Thus, stationarity, linearity and gaussianity should be previously assessed (e.g., by unit-root test and Hinich test for linearity) . It is known that shocks to a unit root process have permanent effects which do not decay as they would if the process were stationary, that is, a unit root process has a variance that depends on t, and diverges to infinity. In this occurrence, the series can be differenced to render it stationary.
Furthermore, for gaussian distribution, stationarity tells us that different frequency components are statistically independent. It implies that if the process is gaussian then the representation in principal components of the original data set is stochastically independent. In fact, through the Wiener-Khintchine theorem, the auto-correlation function is the Fourier transform of the spectrum.
Although the values of a gaussian process at different times are not independent, the different frequencies components are independent. Hence, the frequency components provide the coordinate system in which the covariance matrix is diagonal (principal components) and the power spectrum measures the variance of these independent variables.
Thus, the power spectrum, which is a function of frequency, generalizes the concept of variance to the case of time dependent signals.

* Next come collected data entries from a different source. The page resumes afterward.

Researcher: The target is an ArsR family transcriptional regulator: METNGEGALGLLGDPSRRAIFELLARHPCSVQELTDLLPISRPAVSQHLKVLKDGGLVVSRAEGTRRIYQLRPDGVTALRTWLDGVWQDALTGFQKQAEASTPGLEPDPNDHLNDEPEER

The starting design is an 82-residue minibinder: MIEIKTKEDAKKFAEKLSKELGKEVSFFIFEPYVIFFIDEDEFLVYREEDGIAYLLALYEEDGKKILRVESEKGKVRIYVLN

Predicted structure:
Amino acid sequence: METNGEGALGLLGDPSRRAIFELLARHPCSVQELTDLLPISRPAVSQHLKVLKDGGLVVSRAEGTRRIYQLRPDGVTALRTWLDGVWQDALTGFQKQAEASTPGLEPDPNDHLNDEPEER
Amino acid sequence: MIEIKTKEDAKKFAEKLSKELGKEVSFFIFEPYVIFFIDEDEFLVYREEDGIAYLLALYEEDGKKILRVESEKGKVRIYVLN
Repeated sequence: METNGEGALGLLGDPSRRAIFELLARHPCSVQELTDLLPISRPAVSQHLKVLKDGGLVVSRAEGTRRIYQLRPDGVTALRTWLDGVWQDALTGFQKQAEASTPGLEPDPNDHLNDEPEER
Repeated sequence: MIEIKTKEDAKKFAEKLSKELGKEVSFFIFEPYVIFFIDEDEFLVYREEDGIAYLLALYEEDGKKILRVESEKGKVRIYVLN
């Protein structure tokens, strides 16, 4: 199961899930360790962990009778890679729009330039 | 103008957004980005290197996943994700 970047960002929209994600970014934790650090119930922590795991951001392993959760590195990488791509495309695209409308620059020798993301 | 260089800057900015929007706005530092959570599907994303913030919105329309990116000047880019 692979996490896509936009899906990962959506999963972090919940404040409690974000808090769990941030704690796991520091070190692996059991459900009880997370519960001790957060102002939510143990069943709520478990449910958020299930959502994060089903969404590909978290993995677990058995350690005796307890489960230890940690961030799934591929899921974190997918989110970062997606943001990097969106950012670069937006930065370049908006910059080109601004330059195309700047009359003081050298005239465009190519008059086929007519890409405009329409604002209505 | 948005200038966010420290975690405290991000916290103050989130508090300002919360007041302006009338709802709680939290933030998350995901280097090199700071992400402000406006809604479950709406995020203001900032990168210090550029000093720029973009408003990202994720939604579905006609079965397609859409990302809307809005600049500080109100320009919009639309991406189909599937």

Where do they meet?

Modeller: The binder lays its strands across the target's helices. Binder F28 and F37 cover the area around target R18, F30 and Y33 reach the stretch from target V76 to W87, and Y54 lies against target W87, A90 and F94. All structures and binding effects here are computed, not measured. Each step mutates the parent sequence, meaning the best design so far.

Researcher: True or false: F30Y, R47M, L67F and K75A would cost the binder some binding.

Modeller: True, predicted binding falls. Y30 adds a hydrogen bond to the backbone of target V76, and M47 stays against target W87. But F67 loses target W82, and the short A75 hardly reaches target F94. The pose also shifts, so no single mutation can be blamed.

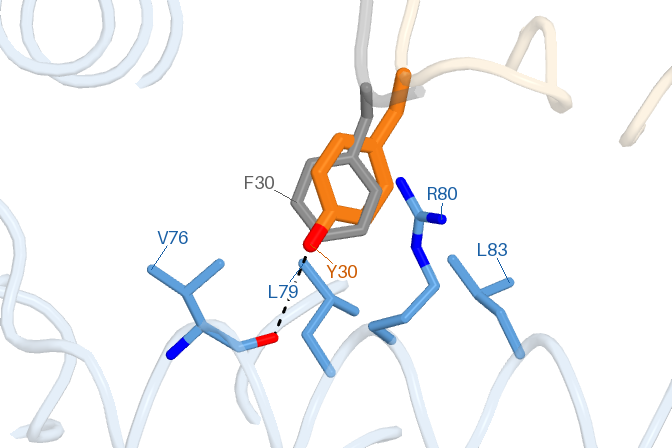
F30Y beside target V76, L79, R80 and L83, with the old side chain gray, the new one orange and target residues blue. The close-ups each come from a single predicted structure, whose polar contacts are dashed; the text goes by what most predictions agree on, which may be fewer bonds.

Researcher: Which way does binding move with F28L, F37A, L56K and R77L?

Amazingly, different mechanisms may produce the same power spectrum from qualitatively different data. Then, it would be relevant to study the nonlinearity of the variability. Linear variability occurs if the phases at the different frequencies in the Fourier spectrum of a time series are uncorrelated with one another, while time series with non-linear variability show Fourier spectra with correlations between the phases at different frequencies. Some particularly useful tools for studying non-linearity are the bispectrum and the closely related bicoherence.
In the case of a linear random process, the bicoherence is a mere constant independent of the frequency. This constant is zero if the random process is a gaussian random process. In this case, both the bispectrum and bicoherence are zero.
If the signal is a linear random process, then the phases are also randomly distributed. Consequently, the power spectrum and so the auto-correlation function, contains all the information (sufficience) of the original signal.